Transparent pricing and full support from incorporation to compliance.

Company Compliance in Haryana

Ensuring company compliance in Haryana is crucial for the smooth functioning and legal standing of any business operating within the state. Staying updated with the statutory obligations mandated by the Ministry of Corporate Affairs (MCA) under the Companies Act, 2013, helps companies maintain their active status and avoid penalties. At the heart of this compliance process is the mandatory submission of annual filings. These filings include details such as financial statements and annual returns, ensuring the company operates transparently and within the legal framework. It's essential for every registered entity, whether a private limited company, a public limited company, or even a one-person company, to adhere to these requirements diligently. Understanding the local nuances and specific compliance needs in Haryana can significantly ease this regulatory journey. Learn more about company registration here.

What is Company Compliance in Haryana?

Company compliance in Haryana involves submitting mandatory statutory documents to the Registrar of Companies (ROC) through the MCA21 portal each financial year. This process is critical under the Companies Act, 2013, covering various types of businesses registered in India. The annual ROC filing process includes key forms such as AOC-4 for financial statements, MGT-7 for annual returns, ADT-1 for auditor appointments, and DIR-3 KYC for director details. Companies need to complete these filings by specific due dates to prevent penalties or even the risk of company strike-off, which underscores the importance of timely compliance. Understanding the forms and deadlines specific to your business type can help navigate this requirement effectively. For an extensive guide on why this compliance is crucial, refer to our compliance guide.

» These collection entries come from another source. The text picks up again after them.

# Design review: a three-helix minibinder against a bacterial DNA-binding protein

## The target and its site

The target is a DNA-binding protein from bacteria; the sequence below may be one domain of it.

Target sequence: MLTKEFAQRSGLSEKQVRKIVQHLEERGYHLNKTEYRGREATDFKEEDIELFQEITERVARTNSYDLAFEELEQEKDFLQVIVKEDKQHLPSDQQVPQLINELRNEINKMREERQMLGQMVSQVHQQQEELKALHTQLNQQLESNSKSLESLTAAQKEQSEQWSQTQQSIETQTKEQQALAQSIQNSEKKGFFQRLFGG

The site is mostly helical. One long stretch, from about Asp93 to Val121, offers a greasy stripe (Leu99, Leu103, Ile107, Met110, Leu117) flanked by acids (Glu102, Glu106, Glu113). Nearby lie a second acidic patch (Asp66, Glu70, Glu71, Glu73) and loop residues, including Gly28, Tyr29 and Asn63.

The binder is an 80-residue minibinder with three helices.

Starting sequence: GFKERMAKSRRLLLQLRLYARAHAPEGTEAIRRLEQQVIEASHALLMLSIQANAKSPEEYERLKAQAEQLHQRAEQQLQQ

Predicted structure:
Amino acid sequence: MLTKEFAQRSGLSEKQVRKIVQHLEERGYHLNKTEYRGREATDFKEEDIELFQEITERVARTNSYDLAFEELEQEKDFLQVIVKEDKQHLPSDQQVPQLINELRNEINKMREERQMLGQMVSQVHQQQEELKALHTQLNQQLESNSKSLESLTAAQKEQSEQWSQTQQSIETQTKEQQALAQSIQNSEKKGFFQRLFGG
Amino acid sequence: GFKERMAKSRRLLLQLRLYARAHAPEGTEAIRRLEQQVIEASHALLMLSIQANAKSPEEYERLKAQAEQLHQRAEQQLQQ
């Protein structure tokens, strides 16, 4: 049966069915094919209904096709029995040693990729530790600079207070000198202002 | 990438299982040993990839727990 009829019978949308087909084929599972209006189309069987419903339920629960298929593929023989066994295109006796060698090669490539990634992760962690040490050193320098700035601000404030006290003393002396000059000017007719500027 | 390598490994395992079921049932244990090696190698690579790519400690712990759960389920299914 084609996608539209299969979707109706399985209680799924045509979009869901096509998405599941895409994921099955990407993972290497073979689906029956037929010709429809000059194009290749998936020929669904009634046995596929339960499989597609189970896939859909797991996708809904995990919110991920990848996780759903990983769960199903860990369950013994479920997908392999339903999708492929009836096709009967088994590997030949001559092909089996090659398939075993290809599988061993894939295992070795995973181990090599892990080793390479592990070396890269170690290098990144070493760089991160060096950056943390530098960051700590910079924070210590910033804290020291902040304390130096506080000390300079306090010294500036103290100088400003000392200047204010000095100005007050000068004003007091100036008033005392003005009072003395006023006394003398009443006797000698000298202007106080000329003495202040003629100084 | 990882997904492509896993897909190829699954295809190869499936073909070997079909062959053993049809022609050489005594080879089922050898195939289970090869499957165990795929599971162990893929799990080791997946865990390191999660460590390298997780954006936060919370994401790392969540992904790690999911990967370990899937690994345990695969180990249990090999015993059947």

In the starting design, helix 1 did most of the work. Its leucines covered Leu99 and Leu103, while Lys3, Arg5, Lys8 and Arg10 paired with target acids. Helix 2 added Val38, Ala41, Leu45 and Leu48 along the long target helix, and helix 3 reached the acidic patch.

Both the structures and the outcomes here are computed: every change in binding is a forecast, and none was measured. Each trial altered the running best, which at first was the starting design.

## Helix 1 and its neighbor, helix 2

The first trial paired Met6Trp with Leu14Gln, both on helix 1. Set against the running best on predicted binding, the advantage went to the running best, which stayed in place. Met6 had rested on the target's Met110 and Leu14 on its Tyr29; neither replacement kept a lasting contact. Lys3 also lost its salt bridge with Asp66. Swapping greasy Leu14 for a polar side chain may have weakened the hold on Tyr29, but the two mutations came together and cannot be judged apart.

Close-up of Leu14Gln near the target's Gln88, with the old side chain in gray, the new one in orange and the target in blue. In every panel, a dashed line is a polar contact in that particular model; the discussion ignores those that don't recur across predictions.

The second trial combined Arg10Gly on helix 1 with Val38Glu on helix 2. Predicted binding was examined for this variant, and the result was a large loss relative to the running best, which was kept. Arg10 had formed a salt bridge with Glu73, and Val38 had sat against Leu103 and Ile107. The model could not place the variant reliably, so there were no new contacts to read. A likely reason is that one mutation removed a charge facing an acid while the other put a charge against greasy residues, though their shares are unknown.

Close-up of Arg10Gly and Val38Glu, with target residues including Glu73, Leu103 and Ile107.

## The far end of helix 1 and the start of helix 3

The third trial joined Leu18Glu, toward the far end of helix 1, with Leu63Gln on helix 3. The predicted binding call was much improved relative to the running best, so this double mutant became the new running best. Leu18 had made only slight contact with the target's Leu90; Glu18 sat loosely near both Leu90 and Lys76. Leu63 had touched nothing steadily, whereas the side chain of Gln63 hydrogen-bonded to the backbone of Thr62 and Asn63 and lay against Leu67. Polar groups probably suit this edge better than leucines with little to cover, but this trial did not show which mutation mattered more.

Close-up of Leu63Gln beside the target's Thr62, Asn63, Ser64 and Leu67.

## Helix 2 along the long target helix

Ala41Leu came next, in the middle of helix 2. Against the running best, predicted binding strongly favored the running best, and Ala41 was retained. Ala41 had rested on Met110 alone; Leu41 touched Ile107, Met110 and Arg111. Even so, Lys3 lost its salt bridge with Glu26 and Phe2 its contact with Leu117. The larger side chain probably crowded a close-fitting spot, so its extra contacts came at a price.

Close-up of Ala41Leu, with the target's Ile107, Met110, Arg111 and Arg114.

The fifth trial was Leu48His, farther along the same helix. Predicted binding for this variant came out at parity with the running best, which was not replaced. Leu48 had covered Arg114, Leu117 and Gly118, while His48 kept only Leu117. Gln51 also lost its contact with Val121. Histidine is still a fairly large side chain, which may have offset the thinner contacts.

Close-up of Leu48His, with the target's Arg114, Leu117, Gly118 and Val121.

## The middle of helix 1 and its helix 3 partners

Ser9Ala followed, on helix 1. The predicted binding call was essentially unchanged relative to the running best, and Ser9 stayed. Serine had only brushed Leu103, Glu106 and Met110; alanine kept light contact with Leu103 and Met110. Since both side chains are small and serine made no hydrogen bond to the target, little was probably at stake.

  • Ensures transparency and governance by adhering to statutory norms.
  • Protects the company from heavy fines and legal battles.
  • Helps in maintaining a good standing with regulatory authorities.
  • Facilitates smooth business operations without legal interruptions.
  • Essential for companies aiming to attract investors and stakeholders.

Who Needs to File Company Compliance Returns in Haryana?

All companies registered under the Companies Act, 2013, are mandatorily required to file their annual returns regardless of business activity. This requirement extends to various company formats, each with specific compliance obligations. Here is a comprehensive overview of entities required to file annual ROC filings in Haryana:

  • Private Limited Companies: Submit forms AOC-4, MGT-7, ADT-1, DIR-3 KYC.
  • Public Limited Companies: Compliance through AOC-4, MGT-7, ADT-1, DIR-3 KYC.
  • One Person Companies: Use forms AOC-4, MGT-7A, ADT-1, DIR-3 KYC.
  • Section 8 Companies: Similar form submission as other types.
  • Indian Subsidiaries: Mandatory filings include AOC-4, MGT-7, ADT-1, DIR-3 KYC.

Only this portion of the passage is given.